Collection entries
:::::
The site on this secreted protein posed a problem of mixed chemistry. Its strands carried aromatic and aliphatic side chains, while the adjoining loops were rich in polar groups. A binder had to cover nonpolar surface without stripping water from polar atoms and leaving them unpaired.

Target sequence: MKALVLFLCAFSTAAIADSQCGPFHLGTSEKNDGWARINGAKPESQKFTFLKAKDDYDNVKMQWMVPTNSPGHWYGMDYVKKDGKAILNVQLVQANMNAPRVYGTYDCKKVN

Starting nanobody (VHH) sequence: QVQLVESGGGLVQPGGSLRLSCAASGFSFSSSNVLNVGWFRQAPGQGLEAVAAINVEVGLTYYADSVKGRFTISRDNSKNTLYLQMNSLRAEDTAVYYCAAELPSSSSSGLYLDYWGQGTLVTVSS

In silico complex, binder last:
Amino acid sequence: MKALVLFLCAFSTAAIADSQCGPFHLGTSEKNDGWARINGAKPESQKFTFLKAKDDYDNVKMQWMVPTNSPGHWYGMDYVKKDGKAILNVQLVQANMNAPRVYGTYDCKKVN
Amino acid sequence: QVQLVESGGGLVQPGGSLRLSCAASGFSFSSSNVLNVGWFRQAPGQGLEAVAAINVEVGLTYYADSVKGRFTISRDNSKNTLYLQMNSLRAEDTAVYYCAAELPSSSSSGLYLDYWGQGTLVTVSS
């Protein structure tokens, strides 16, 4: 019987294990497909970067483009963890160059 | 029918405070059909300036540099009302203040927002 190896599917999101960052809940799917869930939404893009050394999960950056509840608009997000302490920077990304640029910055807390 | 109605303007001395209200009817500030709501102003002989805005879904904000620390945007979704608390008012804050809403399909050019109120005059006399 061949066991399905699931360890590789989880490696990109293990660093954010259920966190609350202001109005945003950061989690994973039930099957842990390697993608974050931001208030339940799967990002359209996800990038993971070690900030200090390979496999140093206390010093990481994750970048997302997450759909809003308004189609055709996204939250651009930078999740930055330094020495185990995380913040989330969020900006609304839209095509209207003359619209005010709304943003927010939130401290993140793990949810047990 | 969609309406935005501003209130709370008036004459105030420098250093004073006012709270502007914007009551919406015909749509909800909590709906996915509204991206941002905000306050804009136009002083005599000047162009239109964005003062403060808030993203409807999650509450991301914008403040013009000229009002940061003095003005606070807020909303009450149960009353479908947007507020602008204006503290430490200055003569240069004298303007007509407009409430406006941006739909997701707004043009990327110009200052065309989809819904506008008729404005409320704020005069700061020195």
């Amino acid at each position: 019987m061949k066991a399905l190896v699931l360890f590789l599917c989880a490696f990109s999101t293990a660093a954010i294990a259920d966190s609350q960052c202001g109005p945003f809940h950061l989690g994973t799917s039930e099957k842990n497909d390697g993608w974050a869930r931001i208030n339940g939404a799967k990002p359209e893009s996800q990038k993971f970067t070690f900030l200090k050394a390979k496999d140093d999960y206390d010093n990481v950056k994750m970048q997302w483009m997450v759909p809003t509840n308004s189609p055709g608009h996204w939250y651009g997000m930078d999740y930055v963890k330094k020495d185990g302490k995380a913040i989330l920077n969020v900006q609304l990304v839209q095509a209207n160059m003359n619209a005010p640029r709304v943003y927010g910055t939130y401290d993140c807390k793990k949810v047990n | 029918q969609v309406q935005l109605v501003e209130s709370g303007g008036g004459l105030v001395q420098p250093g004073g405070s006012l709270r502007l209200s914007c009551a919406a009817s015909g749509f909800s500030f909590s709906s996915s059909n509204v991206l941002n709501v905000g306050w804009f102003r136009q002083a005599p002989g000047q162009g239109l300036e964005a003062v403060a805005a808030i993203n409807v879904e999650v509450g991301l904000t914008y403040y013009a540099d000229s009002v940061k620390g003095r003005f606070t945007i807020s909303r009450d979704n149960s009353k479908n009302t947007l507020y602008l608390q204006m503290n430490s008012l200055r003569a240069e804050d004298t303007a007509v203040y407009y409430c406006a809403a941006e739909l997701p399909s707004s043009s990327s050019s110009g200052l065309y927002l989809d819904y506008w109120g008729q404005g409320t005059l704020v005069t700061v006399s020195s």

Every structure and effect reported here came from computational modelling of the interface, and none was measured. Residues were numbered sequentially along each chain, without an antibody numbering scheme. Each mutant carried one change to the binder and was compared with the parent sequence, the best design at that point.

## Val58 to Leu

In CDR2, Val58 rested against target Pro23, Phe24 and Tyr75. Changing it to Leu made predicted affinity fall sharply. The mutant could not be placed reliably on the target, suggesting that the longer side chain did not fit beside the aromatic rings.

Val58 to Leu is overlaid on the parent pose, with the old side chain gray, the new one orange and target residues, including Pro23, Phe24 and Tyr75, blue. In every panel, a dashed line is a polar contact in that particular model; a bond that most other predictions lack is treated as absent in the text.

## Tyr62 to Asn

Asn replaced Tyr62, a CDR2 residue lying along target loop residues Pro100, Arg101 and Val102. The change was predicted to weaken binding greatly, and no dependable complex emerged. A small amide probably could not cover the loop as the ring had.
:::::
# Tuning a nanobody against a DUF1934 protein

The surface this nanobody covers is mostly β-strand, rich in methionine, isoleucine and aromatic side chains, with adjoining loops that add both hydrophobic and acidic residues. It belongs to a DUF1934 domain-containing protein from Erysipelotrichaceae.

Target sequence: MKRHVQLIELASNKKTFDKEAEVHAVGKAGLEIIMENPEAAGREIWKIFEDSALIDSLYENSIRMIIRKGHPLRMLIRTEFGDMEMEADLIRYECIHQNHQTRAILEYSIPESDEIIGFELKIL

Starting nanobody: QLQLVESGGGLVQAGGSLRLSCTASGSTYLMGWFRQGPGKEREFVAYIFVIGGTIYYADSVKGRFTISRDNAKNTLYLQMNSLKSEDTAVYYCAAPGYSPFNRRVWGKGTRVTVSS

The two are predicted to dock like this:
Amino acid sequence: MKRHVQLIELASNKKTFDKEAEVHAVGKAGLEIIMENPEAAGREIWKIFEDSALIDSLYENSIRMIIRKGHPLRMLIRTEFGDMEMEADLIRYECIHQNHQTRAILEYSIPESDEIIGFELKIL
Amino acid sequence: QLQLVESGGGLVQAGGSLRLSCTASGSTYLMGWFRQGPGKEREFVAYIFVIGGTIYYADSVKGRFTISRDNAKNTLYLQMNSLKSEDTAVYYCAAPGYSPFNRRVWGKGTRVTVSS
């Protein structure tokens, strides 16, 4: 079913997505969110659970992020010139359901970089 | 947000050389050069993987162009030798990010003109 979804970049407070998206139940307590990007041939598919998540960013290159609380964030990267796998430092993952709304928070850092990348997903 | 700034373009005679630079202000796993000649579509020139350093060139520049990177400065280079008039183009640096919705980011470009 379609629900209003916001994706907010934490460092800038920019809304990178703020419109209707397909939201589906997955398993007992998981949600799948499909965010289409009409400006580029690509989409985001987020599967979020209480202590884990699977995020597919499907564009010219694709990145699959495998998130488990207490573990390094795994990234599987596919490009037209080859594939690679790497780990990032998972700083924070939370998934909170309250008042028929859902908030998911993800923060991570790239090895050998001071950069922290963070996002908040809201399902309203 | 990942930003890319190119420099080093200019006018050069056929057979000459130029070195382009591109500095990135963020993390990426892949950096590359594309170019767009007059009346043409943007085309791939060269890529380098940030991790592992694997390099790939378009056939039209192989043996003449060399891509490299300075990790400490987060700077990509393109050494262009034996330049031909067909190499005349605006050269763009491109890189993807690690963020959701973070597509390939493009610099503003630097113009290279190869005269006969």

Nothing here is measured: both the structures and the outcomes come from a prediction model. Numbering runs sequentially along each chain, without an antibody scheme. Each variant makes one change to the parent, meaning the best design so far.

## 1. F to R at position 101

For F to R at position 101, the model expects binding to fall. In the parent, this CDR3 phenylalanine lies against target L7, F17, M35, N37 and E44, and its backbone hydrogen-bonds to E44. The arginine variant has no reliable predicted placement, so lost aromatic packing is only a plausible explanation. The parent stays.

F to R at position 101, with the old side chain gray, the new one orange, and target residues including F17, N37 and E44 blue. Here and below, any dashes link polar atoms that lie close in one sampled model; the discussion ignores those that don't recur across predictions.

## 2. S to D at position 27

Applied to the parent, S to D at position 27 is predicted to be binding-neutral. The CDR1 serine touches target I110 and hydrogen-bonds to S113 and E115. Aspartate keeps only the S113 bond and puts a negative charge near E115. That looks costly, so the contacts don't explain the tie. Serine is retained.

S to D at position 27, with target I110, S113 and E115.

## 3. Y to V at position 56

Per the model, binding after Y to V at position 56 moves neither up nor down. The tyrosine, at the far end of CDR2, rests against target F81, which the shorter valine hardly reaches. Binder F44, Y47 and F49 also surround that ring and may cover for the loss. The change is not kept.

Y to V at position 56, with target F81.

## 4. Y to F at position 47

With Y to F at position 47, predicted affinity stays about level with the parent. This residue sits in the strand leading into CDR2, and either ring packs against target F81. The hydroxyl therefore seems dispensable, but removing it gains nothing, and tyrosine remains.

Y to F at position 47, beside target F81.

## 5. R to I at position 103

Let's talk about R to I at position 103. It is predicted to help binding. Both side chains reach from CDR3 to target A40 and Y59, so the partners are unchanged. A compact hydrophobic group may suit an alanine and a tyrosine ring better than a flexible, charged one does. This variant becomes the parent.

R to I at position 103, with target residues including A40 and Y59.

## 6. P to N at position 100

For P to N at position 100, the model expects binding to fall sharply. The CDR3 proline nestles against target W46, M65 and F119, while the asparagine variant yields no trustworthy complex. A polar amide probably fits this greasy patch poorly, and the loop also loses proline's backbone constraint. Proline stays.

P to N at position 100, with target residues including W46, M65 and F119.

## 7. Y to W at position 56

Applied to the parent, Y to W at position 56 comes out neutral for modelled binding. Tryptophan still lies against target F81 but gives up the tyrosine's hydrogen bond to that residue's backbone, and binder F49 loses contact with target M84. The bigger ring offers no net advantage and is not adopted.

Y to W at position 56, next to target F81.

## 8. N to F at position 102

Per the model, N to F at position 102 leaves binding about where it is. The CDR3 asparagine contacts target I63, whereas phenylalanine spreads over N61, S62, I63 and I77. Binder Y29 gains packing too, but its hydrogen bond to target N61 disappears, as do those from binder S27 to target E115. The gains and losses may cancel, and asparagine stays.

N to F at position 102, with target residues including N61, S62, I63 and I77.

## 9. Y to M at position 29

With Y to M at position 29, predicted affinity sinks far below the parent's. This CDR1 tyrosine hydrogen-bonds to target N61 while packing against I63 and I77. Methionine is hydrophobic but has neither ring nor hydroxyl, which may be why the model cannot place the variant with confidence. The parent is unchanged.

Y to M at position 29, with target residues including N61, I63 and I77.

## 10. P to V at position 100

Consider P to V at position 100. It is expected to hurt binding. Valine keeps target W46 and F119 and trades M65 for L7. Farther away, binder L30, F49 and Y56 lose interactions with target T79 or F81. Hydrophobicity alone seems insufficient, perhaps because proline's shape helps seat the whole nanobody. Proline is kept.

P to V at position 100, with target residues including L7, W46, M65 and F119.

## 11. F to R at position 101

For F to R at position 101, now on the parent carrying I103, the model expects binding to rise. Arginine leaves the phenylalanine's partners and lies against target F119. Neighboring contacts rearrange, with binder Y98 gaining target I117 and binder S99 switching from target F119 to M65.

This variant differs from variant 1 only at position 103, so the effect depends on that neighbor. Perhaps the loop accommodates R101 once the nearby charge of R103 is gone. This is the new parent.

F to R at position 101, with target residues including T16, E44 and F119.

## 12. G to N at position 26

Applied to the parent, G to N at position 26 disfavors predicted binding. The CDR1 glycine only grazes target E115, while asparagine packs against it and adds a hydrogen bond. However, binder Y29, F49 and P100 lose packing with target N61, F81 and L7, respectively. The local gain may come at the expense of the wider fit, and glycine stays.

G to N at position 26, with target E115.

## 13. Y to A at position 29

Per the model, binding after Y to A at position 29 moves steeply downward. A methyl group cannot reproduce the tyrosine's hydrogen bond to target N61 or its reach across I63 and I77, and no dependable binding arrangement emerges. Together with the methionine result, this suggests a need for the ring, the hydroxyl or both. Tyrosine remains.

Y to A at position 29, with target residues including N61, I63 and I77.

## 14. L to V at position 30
:::::
_Task description_
The answer should be only the number of lines in the data that contain the string "orange".

_Solution to this task_
2